**Problem statement:** Which lines in the entries below contain the string "sequence"? Show each of them in full.

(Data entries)

=== Begin Enclosure ===

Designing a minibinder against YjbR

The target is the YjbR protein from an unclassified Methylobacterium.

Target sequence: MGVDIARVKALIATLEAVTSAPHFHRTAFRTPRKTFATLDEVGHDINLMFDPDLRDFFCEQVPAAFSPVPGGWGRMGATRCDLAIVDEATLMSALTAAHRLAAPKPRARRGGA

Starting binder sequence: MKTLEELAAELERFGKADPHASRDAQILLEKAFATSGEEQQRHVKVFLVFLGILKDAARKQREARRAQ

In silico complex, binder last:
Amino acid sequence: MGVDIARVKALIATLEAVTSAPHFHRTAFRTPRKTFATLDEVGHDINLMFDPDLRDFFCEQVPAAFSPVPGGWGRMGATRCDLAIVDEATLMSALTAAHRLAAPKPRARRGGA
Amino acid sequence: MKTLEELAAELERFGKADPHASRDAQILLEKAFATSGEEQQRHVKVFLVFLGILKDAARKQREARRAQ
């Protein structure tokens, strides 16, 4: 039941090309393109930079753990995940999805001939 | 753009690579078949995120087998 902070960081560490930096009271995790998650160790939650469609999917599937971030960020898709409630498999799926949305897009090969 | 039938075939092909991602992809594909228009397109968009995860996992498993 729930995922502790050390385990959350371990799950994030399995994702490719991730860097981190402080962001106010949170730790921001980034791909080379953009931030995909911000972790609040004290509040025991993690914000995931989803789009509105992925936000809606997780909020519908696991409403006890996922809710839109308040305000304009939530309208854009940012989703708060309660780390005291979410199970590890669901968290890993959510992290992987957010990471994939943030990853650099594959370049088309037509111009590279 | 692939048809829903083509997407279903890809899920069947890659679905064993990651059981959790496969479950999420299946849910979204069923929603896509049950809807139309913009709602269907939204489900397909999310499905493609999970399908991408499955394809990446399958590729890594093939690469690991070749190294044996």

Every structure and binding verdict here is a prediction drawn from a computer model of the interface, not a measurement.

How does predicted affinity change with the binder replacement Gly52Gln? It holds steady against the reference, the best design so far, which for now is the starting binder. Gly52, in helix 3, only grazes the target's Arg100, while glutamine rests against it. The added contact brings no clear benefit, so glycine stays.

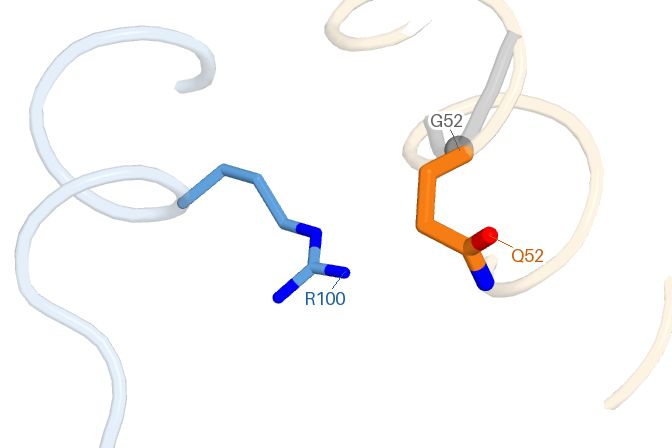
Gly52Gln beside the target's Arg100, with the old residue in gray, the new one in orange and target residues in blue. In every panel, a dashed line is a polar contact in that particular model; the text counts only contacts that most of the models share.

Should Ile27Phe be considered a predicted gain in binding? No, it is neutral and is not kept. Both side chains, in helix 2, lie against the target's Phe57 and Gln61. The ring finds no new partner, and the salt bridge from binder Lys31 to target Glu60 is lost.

=== End Enclosure ===

**Task response:**
Target sequence: MGVDIARVKALIATLEAVTSAPHFHRTAFRTPRKTFATLDEVGHDINLMFDPDLRDFFCEQVPAAFSPVPGGWGRMGATRCDLAIVDEATLMSALTAAHRLAAPKPRARRGGA
Starting binder sequence: MKTLEELAAELERFGKADPHASRDAQILLEKAFATSGEEQQRHVKVFLVFLGILKDAARKQREARRAQ
Amino acid sequence: MGVDIARVKALIATLEAVTSAPHFHRTAFRTPRKTFATLDEVGHDINLMFDPDLRDFFCEQVPAAFSPVPGGWGRMGATRCDLAIVDEATLMSALTAAHRLAAPKPRARRGGA
Amino acid sequence: MKTLEELAAELERFGKADPHASRDAQILLEKAFATSGEEQQRHVKVFLVFLGILKDAARKQREARRAQ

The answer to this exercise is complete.